The Greatest Drafted Lakers Of All-Time
Historically, the Los Angeles Lakers have had a tradition of taking top draft picks and molding them into some of the brightest stars the league has ever seen. With the 2019 NBA Draft quickly approaching, headliners of the draft include RJ Barrett, Ja Morant, and of course the most advertised amateur athlete since LeBron James, Zion Williamson. Even with the Lakers odds of landing one of these stars being slim, I wanted to reminisce on the most historic franchise in the league, the Los Angeles Lakers, and look back at the organization’s history of top picks that turned into some of the most dazzling stars the game has ever seen.
Baylor, Worthy, West, And Johnson Round Out Greatest Drafted Lakers
4. Elgin Baylor
The number 1 draft pick in the 1958 class, signing for a whopping $20,000 a year (equivalent to over $155,000,000 today), Baylor was a career 27, 12, and 4 guy, who has a filled resume that includes the 1958 Rookie of the Year for averaging 24.9 ppg, a 10-time All-NBA player, and an 11-time All-Star.
A natural scorer, Baylor has recorded 71 points in a game, holds the NBA Finals single-game scoring record with 64 points, and averaged an incredible 38.3 ppg for the ’61-’62 season. Because Baylor couldn’t secure a championship banner for the Lakers, mainly because of the brilliance of Bill Russel, we find him at fourth on this list.
3. “Big Game James” Worthy
If anyone in sports has a reputation that lives up to his nickname, it’s James Worthy. Countless times through the mid-1980s, Worthy had monstrous games in a highly competitive western conference, and even more significantly, in the finals. Often against Larry Bird’s Boston Celtics.
Being one of the most athletic players of his time, Worthy helped introduce the “ShowTime” offense by his high flying/vicious dunking, ability to finish with either hand and finesse finger roll finishes. While he was best known for his ability to get ahead of the defense and finish with the best of them, Worthy was also tremendously gifted as a shooter.

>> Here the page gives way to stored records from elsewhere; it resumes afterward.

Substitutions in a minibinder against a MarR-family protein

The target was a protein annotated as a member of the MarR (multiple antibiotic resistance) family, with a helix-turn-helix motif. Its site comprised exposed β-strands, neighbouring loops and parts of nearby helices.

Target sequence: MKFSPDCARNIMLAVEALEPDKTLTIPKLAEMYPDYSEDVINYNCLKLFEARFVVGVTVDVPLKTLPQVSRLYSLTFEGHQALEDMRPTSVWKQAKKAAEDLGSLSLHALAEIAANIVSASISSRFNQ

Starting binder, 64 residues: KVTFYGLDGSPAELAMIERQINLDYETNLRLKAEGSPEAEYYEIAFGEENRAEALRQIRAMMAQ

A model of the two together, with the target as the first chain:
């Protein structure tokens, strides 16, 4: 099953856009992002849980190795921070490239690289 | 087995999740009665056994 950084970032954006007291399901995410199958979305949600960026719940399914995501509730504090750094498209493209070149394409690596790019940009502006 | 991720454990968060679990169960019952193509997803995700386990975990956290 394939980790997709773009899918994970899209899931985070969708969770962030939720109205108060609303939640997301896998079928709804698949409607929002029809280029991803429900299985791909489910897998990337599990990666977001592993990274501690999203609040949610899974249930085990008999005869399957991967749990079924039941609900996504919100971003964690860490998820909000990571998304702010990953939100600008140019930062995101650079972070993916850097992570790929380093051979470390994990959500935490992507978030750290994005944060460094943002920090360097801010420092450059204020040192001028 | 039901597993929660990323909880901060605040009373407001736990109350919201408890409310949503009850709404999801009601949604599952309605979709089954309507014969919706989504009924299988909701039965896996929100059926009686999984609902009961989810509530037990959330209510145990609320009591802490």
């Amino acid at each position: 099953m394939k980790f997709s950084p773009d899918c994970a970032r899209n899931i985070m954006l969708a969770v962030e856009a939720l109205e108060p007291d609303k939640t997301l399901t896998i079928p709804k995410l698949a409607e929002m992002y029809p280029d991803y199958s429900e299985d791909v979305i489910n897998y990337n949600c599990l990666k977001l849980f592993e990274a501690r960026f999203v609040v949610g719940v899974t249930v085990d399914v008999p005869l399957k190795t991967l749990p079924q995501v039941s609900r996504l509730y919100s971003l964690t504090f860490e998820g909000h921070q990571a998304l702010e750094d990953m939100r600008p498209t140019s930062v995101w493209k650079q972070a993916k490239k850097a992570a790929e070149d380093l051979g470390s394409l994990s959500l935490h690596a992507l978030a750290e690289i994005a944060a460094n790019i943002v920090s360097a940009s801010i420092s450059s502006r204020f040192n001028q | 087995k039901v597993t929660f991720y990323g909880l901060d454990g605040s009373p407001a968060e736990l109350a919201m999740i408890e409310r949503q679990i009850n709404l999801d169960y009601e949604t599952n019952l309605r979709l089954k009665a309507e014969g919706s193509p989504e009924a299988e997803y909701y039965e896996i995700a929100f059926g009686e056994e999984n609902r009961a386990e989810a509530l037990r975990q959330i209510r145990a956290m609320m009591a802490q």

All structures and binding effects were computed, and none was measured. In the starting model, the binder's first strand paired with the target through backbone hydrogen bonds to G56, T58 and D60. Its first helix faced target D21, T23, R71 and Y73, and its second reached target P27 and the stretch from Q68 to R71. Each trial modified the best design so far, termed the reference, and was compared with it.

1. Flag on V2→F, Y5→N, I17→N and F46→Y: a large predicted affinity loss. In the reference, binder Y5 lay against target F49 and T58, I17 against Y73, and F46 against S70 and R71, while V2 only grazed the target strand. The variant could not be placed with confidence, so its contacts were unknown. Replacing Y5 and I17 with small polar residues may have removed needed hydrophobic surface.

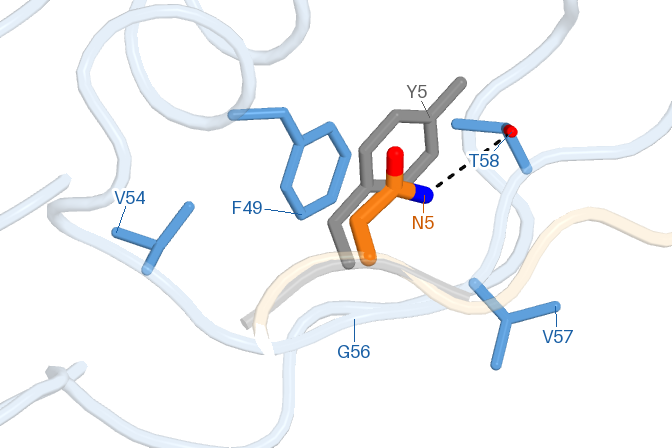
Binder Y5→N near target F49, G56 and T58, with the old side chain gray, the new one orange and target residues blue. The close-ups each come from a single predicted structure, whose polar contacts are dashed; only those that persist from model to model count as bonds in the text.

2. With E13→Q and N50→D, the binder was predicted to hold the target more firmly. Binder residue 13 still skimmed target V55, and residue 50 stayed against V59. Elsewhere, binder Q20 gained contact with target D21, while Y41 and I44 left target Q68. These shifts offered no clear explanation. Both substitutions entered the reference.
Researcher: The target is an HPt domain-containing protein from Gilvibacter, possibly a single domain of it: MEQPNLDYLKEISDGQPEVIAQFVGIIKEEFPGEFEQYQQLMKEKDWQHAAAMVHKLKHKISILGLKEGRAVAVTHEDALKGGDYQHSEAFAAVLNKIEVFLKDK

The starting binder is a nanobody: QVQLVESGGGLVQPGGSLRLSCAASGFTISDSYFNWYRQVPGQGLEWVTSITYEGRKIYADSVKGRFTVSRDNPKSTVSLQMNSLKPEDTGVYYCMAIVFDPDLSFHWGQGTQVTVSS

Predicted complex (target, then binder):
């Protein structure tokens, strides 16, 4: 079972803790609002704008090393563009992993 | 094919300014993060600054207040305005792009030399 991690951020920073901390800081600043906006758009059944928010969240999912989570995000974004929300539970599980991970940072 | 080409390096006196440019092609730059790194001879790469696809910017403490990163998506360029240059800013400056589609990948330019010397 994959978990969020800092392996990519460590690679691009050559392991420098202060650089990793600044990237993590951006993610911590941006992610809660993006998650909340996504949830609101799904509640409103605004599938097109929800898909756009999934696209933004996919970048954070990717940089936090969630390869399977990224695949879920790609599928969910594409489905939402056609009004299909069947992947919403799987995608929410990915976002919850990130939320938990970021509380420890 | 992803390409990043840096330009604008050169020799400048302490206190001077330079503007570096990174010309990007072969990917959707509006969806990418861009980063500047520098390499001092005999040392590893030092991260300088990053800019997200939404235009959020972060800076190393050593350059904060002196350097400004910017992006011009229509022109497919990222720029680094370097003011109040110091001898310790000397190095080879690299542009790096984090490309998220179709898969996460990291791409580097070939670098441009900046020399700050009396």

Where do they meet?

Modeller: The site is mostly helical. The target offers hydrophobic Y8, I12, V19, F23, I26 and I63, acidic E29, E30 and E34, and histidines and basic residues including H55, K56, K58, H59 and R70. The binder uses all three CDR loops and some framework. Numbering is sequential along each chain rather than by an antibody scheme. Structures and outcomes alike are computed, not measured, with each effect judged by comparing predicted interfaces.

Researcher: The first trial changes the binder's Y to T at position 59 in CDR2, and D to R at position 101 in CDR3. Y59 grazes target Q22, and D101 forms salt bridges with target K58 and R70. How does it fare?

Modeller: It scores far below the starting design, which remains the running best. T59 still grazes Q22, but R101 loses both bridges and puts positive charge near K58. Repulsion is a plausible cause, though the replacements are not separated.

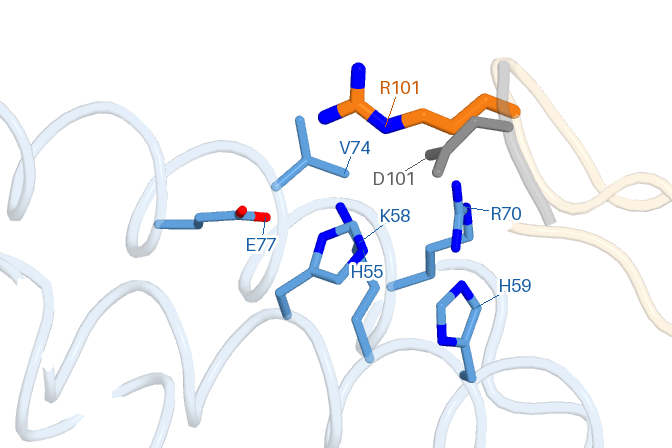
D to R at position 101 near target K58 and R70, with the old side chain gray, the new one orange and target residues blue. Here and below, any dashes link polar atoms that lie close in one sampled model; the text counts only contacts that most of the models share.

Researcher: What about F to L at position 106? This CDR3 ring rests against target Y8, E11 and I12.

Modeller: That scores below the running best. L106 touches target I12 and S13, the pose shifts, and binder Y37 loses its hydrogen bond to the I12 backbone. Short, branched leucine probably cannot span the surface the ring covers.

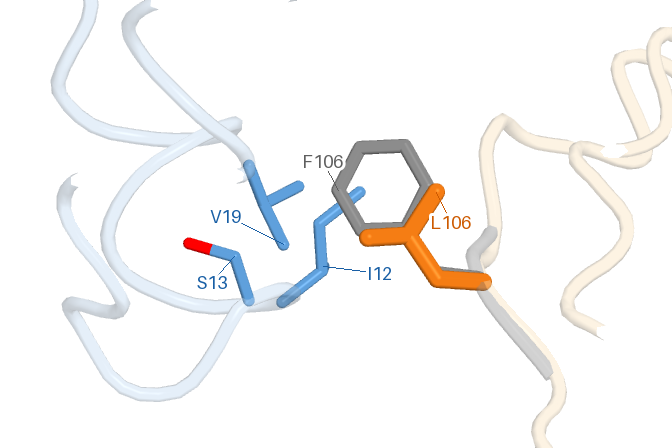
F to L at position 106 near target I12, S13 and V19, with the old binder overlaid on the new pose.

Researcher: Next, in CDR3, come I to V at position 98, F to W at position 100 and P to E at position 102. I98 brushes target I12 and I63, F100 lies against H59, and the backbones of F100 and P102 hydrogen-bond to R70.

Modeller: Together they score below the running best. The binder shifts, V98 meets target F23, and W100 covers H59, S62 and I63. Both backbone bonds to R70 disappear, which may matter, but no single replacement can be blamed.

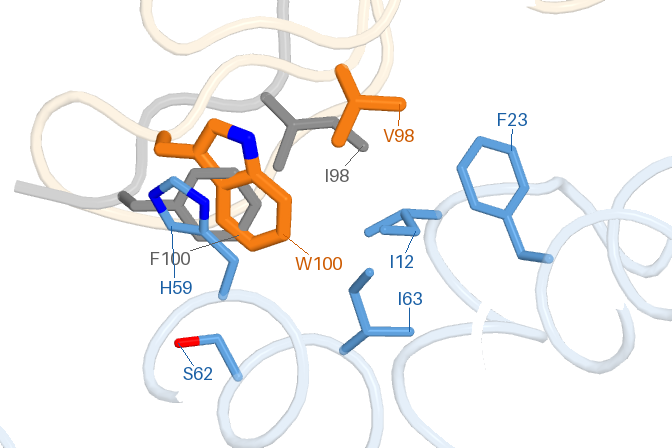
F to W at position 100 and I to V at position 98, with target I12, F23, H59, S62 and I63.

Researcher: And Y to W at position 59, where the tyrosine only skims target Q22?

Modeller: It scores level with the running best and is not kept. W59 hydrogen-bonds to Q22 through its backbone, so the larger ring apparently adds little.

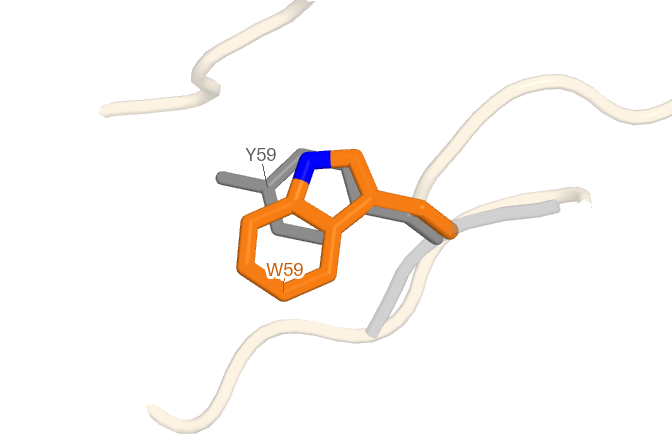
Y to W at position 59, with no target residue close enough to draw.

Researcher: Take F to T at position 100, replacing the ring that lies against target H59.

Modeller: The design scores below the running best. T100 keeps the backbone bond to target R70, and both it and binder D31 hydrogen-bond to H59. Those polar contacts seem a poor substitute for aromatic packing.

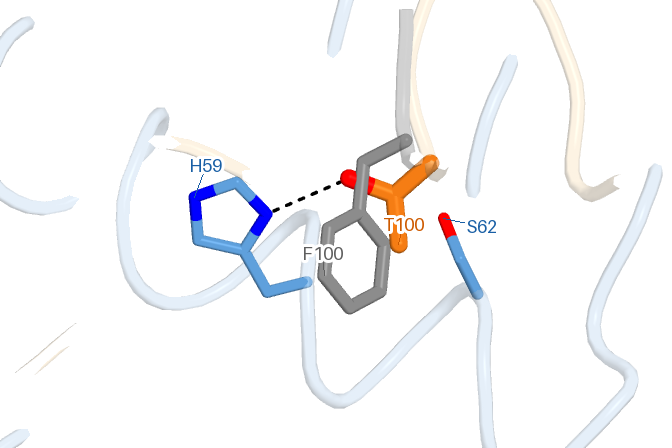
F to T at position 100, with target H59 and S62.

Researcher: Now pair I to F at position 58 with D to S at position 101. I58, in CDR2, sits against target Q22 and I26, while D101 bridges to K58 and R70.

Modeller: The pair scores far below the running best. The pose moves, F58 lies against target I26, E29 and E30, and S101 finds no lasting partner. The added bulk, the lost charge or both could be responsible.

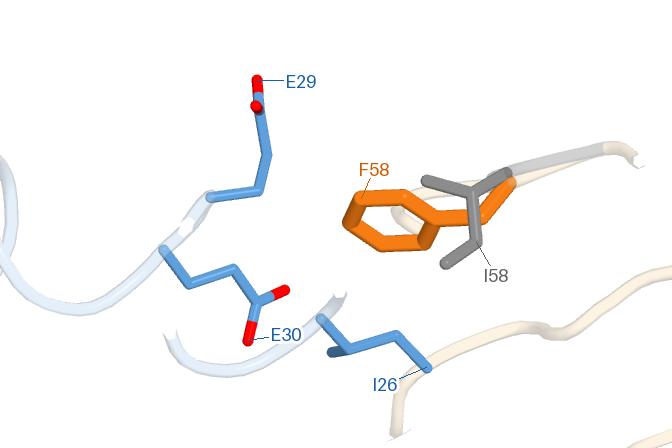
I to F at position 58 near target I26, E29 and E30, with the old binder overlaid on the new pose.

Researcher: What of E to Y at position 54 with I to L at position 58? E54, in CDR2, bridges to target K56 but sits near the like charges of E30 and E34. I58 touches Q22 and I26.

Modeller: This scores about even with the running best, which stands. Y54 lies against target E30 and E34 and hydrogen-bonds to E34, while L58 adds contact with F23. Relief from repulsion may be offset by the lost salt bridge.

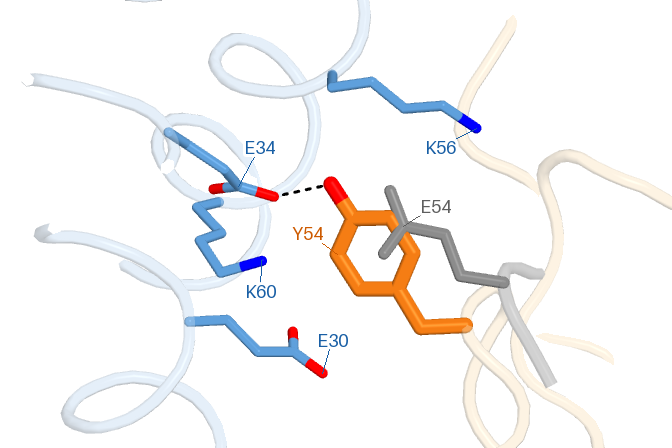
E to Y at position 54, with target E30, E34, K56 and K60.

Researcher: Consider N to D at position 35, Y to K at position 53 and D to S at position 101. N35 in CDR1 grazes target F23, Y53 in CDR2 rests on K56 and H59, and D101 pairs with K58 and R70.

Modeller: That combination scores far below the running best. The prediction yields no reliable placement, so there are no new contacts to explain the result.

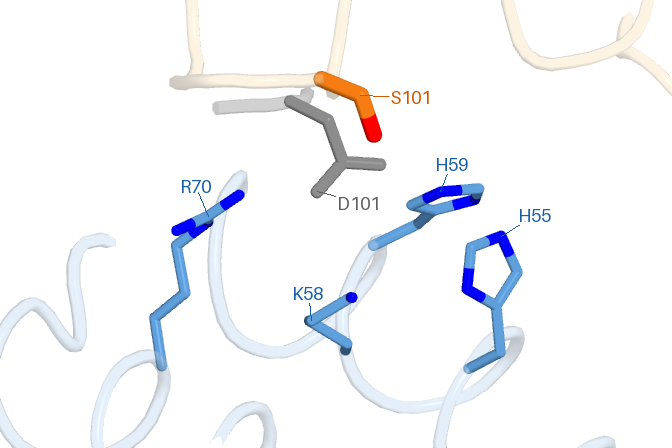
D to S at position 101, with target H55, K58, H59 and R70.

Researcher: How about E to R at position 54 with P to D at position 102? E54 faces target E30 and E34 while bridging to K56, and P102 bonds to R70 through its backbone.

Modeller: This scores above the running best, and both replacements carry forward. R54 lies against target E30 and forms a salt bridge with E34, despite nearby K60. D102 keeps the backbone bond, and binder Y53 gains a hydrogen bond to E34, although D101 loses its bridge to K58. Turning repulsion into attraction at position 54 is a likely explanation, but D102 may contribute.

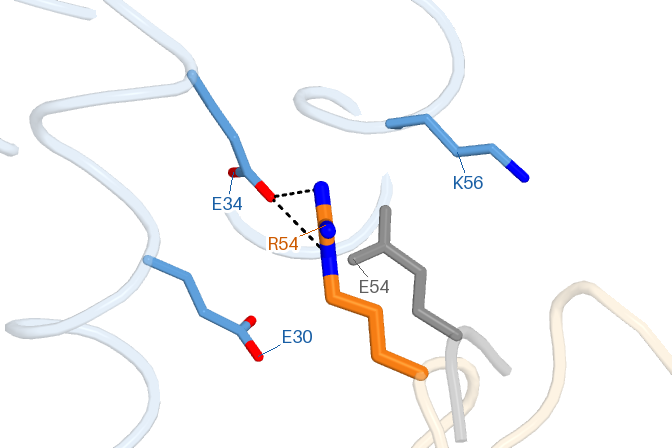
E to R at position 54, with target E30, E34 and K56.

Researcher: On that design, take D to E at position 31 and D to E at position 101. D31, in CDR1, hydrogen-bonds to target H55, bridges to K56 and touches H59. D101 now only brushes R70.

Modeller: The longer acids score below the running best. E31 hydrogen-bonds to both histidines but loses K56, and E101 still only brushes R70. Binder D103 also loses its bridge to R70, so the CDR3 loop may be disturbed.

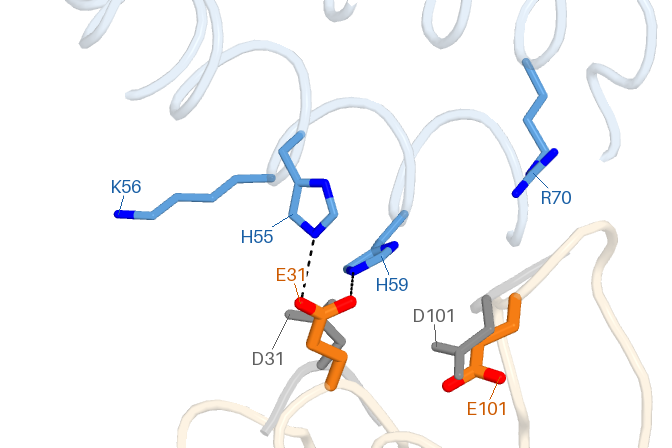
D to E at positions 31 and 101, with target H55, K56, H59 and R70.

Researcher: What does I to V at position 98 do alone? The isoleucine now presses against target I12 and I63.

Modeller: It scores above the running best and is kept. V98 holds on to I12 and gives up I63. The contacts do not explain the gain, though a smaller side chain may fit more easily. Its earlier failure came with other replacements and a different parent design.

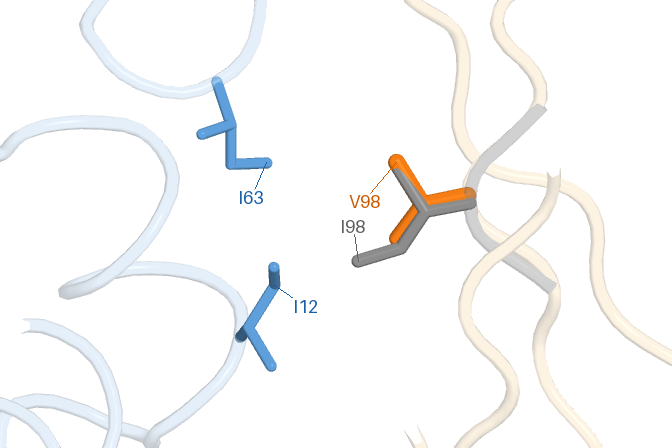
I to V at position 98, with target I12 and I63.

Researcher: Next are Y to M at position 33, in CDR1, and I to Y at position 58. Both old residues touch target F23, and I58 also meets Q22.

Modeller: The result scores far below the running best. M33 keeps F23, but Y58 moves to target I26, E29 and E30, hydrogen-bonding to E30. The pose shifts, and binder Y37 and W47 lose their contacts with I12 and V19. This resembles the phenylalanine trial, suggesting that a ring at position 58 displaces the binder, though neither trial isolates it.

He had a deadly turnaround jumper, typically embarrassing slower defenders with his footwork. In his career, Worthy averaged 21, 5, and 3. However, as a 3-time NBA champion, with a finals MVP, Big Game James finds himself on this list at number 3 all time.
2. “The Logo” Jerry West
The image of Jerry West driving towards the basket with his left hand has, and will continue to be, the image that symbolizes the NBA. While Jerry West is the only logo in the history of the league, he also has an achievement no one else has either, winning the Finals MVP after losing the series.
West averaged 37.9, 4.7, and 7.4 in a fiercely competitive seven-game series with the Boston Celtics. Though on the losing end, West convinced voters with his once in a lifetime performance that he was the most valuable and dominant player on either side. More recent finals award voters may not have given him the award. After all, we are in an era where Andre Iguodala was awarded the 2015 Finals MVP for his defense, after the guy he was guarding averaged 35, 13, and 8, and was the most dominant player in the series by a wide margin.
West was an extraordinarily unique player for his era, and it translated to being one of the most dominant players the NBA has ever seen, averaging 27 points per game for his career. Not only is West one of the Lakers best players ever but is often considered a top 10 player in all of NBA history.
1. Ervin “Magic” Johnson
His name says it all. The skills Ervin Johnson displayed with a basketball, whether it be his dribbling ability, no look passes, or unprecedented finishing ability, were in fact, as his name suggests, Magic. Listed at 6’9, Magic had the body of a power forward, with the skill set of a guard, ultimately making him the best point guard to ever play.
While I could talk endlessly about his passing ability, how he conducted an offense like no one else did or has his will to win, or clutch performance after clutch performance, I’ll just say this, Magic Johnson won championships. In his 13-year career with the Los Angeles Lakers, Magic was able to bring the Larry O’ Brien trophy home an almost unrivaled five times.
Recognized as the league’s best player for much of his career, Magic had a career average of 19.5 ppg, 7.2 rpg, and 11.2 apg. In the era of the Larry Bird-led Celtics, Magic was willing to do whatever it took to win, including playing center when Hall of Famer and partner in crime Kareem Abdul Jabbar was out with an injury.
Magic has cemented himself as the best point guard to ever do it, unquestionably a winner, and a guy who bleeds purple and gold, ultimately making it an easy decision having him top the list as the Greatest Drafted Laker.
*Because Kobe Bryant was originally drafted by the Hornets, and then traded to the Lakers on draft night, he is disqualified from this list.